YouTube has reached 80 million paid YouTube Music and Premium subscribers globally.
(YouTube Music is available as a standalone subscription service or as a component of YouTube Premium.)
This subscriber figure, which YouTube says includes triallists, represents a rise of 30 million, or 60%, over the last publicly reported subscriber number for YouTube Music, which was 50 million thirteen months ago.
Since September 2021, YouTube has attracted approximately 2.3 million users every month, according to the platform’s most recent subscriber count.
Competitor Spotify attracted 7 million net Premium members to its user base in the third quarter of 2022 (ending in September), bringing its total global paying subs audience to 195 million.
Apple Music, however, said in June 2019 that it had topped 60 million users, but has not confirmed an updated subscriber count since then.

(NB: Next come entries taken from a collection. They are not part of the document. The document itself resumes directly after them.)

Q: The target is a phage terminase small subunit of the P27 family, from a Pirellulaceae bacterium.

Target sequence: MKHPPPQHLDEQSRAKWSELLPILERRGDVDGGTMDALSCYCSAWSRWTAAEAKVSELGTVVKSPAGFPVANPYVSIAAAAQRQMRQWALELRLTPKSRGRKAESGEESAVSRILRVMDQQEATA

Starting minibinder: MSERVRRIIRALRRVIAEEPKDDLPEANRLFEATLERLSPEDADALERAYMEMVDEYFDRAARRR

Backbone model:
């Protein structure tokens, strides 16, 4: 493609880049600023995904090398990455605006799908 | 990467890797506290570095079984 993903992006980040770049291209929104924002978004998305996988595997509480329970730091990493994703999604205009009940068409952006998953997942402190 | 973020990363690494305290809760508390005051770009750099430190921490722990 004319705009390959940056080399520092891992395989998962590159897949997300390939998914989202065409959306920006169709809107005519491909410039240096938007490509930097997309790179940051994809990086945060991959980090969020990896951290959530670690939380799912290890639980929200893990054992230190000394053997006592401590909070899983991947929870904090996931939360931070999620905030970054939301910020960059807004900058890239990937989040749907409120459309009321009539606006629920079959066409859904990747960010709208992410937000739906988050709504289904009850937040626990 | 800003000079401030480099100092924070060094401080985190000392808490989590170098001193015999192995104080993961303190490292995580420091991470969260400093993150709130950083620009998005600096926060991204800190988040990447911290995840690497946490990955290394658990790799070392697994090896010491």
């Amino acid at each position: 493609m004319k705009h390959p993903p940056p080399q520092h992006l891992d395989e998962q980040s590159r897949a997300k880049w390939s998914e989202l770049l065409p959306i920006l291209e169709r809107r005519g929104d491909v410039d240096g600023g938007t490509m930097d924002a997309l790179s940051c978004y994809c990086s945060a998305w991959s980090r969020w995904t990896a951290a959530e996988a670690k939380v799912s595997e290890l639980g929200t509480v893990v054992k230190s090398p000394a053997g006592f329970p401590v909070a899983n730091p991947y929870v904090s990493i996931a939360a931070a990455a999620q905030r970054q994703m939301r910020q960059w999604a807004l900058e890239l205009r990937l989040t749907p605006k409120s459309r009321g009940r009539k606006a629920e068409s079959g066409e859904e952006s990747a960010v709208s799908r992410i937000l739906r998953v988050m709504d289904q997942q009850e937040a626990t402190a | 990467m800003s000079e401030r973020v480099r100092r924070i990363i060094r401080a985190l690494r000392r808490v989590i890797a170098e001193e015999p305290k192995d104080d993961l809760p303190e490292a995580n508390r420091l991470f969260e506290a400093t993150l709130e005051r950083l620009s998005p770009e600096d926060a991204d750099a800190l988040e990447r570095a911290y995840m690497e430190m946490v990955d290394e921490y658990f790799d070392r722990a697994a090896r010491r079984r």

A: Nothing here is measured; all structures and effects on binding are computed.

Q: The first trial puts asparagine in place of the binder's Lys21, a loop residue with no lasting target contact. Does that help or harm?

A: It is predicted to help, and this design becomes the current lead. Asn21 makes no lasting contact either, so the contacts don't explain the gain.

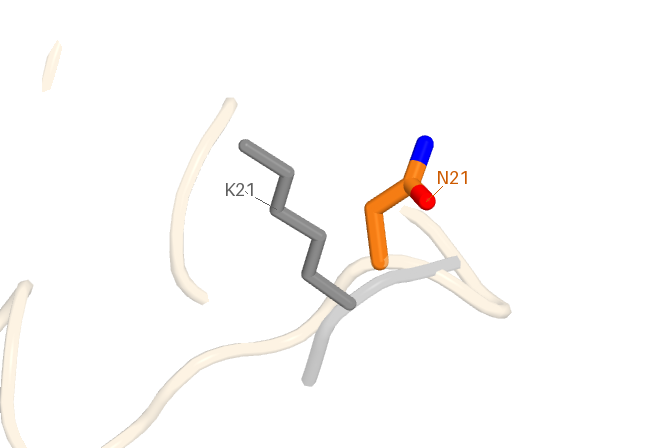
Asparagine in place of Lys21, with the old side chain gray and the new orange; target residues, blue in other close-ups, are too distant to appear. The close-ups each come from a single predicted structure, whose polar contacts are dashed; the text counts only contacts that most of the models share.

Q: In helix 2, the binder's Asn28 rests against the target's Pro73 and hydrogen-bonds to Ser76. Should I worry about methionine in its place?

The news of YouTube’s subscriber growth comes only two months after the company reported that it has paid more than $6 billion to music rightsholders in the 12 months leading up to the end of June 2022.
This $6 billion sum is a $2 billion increase above the $4 billion contribution to music rightsholders that YouTube reported paying out in the previous year (the 12 months to end of June 2021).
It is also double the amount YouTube reported paying the music business in 2019 ($3 billion).
30% (about $2 billion) of the over $6 billion in payouts came exclusively from user-generated material.
When marking the $6 billion milestone in September, YouTube’s Global Head of Music, Lyor Cohen, attributed the platform’s development to its “dual engine” of advertisements and subscriptions.
In a fresh blog post released on Wednesday, November 9 to reveal the new membership count, Cohen reaffirmed the platform’s previously stated objective of “becoming the leading revenue contributor to the music industry.”
Elsewhere in the blog post, Cohen referred to the increased subscriber figures as “a watershed moment for music on YouTube” and stated that its “dual revenue engine – subscriptions and advertisements – is the real deal.”
Lyor Cohen, YouTube’s Global Head of Music, stated, “I am very thrilled and honoured to announce that YouTube Music and Premium have over 80 million users.
“Together with our music industry partners, we’ve been working tirelessly to make YouTube the ideal place for every fan and every artist, and today’s news represents a major milestone on this path. We will not stop here. We have a lot of work to do and look forward to contributing to the music industry’s continued growth and development.